By using google-dataset annotation, you can define the metadata that will be converted to valid and well-formed JSON-LD referencing a table. In terms of SEO, JSON-LD is implemented leveraging the Schema.org vocabulary, which is a unified structured data vocabulary for the web. Google Dataset Search discovers datasets when a valid JSON-LD of type Dataset is added to the HTML page.

The is how this annotation looks like:

{
"detailed": {
"dataset": {
// the JSON-LD defnition goes here
},
"template_engine": "handlebars"
}
}
}

Expected Fields¶

Given that we expect a valid JSON-LD of Dataset, the following properties must be defined on top level:

• @context: It is a schema for your data, not only defining the property datatypes but also the classes of json resources. Default applied if none exists is http://schema.org.
• @type: Used to set the data type of a node or typed value. At the top level, only a value of Dataset is supported. Default applied if none exists is Dataset.
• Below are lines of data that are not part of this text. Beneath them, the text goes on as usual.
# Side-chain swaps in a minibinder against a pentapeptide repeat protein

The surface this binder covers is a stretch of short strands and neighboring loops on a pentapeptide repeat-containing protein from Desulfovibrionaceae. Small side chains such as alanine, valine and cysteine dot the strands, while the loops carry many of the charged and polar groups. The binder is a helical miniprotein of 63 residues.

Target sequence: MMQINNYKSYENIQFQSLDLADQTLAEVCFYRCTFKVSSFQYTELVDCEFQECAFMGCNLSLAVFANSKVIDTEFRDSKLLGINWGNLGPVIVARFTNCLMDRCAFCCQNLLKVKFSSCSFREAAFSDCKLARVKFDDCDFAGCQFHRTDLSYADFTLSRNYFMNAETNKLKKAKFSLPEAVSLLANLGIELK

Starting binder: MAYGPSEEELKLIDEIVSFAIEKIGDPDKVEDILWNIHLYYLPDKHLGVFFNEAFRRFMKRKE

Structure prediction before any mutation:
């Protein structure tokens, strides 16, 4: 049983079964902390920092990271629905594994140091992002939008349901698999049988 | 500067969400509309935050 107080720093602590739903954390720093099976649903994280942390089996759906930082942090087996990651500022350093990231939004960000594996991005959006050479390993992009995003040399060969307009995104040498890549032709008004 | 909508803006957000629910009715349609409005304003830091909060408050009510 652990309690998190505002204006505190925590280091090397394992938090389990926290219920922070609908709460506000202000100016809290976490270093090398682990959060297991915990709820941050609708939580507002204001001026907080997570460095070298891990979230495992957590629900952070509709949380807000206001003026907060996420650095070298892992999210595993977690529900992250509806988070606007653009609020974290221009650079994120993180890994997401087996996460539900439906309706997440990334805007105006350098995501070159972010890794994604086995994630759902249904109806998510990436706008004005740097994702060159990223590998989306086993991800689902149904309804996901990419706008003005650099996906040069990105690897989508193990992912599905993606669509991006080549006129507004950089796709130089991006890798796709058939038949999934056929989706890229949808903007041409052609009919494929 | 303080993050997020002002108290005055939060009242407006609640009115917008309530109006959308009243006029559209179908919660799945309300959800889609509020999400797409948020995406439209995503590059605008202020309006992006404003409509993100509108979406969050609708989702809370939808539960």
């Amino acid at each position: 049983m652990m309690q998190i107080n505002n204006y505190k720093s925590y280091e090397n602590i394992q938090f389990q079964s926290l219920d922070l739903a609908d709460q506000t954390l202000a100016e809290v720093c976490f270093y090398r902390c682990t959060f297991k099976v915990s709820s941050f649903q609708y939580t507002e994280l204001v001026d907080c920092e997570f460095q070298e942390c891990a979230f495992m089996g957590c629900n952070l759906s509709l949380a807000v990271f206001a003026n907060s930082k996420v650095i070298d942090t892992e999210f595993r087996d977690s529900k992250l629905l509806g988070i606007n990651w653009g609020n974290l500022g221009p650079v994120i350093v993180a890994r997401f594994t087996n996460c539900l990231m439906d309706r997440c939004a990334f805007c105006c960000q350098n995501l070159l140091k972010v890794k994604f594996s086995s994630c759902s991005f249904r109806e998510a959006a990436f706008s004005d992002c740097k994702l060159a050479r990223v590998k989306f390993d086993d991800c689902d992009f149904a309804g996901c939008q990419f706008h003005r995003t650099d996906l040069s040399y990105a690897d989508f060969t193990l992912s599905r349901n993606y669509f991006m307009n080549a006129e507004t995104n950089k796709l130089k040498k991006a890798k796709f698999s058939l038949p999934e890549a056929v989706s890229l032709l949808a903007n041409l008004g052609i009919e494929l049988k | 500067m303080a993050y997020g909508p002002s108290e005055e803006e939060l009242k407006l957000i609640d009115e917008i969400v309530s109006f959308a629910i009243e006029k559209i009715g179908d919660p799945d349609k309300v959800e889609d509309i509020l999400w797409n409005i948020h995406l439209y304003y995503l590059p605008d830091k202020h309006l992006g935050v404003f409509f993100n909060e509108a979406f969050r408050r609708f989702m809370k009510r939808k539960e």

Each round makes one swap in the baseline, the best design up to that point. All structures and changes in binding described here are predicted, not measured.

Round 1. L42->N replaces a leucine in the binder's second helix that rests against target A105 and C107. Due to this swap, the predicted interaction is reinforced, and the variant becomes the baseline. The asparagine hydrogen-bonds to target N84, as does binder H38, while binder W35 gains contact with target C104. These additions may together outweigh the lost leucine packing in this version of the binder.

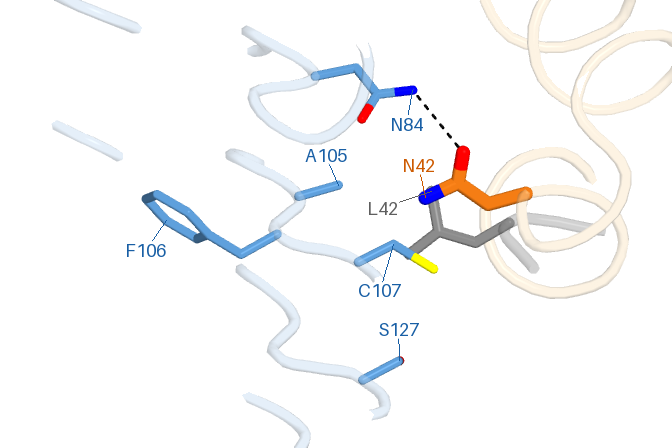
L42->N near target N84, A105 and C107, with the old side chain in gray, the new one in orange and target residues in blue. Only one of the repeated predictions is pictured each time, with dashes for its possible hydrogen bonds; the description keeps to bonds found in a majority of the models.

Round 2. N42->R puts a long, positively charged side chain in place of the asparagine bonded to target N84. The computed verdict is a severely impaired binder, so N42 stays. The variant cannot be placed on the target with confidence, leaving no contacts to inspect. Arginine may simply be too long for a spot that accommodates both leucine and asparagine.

To make sure the given JSON-LD is valid and honors the Schema.org specifications, ERMrestJS uses this file which is a subset of Schema.org vocabulary. Based on this file name and description are the other top-level required properties. Therefore the following is the bare minimum acceptable JSON-LD defnition:

{
"@type": "Dataset",
"context": "https://schema.org",
"name": "some name",
"description": "Some description that must be at least 50 characters."
}

Guidelines¶

In this section, we will summarize some of the best practices or common ways of writing this annotation.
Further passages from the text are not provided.